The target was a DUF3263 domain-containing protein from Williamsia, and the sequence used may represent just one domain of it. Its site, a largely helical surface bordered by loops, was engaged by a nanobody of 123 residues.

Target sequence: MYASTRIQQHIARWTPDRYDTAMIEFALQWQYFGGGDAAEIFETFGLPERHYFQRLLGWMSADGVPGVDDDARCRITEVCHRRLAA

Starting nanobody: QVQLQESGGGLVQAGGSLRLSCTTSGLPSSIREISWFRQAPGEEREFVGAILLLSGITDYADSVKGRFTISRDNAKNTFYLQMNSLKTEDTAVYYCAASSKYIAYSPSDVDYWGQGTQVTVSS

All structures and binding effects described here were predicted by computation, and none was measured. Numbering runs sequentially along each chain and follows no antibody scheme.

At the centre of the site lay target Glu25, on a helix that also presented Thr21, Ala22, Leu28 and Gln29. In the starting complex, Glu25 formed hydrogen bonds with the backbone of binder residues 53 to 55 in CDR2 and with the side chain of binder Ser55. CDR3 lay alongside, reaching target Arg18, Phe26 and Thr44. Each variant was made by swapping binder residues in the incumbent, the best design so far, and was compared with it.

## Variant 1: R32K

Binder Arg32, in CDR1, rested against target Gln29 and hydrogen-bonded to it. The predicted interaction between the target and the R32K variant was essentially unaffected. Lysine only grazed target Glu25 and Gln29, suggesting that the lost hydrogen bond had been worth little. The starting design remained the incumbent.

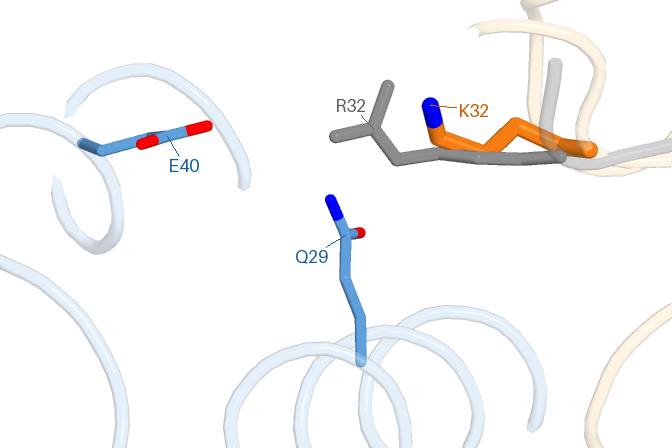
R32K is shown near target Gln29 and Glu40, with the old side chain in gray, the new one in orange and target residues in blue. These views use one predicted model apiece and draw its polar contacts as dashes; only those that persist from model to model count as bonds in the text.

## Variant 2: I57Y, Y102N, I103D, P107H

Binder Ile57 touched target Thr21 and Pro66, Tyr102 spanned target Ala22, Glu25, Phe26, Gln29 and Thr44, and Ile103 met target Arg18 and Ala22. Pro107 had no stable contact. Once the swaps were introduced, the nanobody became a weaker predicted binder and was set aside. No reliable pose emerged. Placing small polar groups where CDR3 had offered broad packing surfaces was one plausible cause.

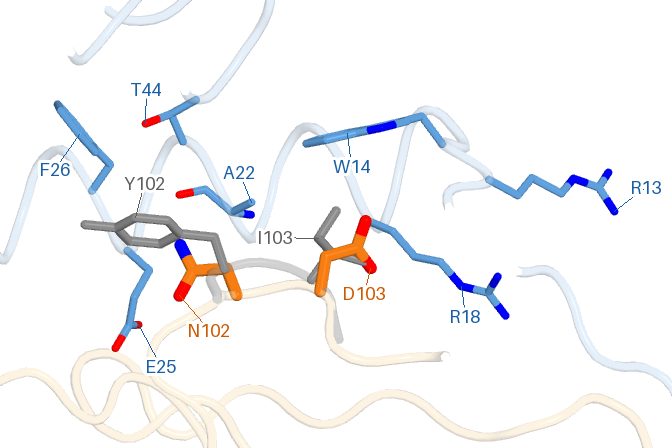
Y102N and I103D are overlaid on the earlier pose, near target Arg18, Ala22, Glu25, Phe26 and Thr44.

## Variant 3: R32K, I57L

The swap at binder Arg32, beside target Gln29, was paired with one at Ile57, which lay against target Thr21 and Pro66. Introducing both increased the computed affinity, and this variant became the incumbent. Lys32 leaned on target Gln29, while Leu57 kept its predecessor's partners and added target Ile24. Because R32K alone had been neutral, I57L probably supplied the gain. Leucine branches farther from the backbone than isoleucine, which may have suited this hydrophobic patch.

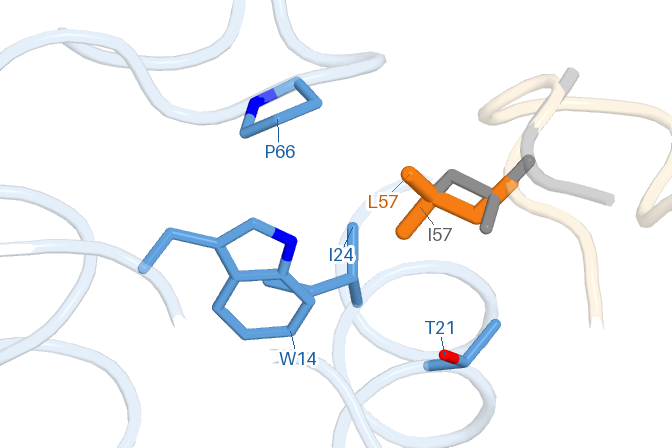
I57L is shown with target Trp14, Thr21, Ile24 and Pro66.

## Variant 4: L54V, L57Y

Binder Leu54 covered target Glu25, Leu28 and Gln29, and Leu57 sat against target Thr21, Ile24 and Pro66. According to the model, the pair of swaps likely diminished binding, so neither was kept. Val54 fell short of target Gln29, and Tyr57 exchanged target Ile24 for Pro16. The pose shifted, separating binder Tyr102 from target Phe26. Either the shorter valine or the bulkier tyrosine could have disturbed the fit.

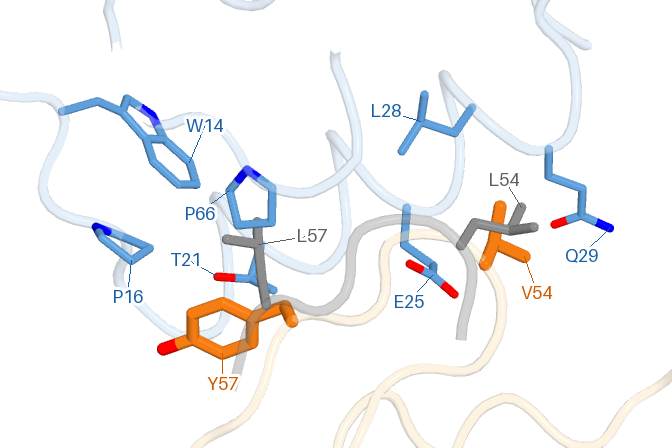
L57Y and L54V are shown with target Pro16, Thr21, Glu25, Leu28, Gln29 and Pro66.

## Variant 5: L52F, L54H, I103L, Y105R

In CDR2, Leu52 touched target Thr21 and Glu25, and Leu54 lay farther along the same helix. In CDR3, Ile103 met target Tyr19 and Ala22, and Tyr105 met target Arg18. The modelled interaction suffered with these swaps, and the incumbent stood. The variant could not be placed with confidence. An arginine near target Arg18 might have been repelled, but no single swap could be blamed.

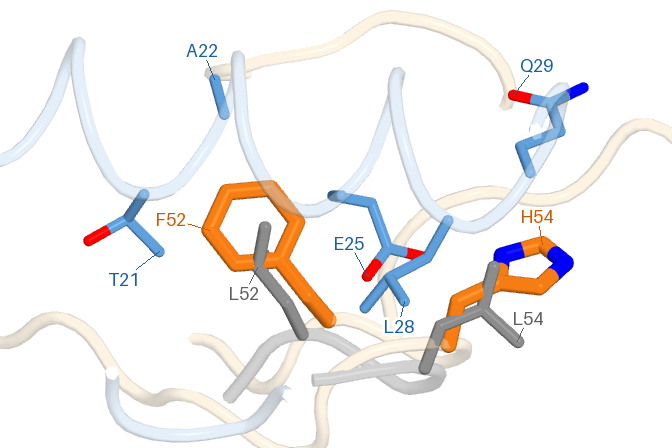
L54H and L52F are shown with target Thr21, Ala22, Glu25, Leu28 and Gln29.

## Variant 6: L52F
- - - - -
Once the line with "Binder Leu54 covered" has been found above, output that line and every later line exactly, stopping after the line with "In CDR2, Leu52", and omit the pictures.

- RESULT BELOW:
Binder Leu54 covered target Glu25, Leu28 and Gln29, and Leu57 sat against target Thr21, Ile24 and Pro66. According to the model, the pair of swaps likely diminished binding, so neither was kept. Val54 fell short of target Gln29, and Tyr57 exchanged target Ile24 for Pro16. The pose shifted, separating binder Tyr102 from target Phe26. Either the shorter valine or the bulkier tyrosine could have disturbed the fit.

L57Y and L54V are shown with target Pro16, Thr21, Glu25, Leu28, Gln29 and Pro66.

## Variant 5: L52F, L54H, I103L, Y105R

In CDR2, Leu52 touched target Thr21 and Glu25, and Leu54 lay farther along the same helix. In CDR3, Ile103 met target Tyr19 and Ala22, and Tyr105 met target Arg18. The modelled interaction suffered with these swaps, and the incumbent stood. The variant could not be placed with confidence. An arginine near target Arg18 might have been repelled, but no single swap could be blamed.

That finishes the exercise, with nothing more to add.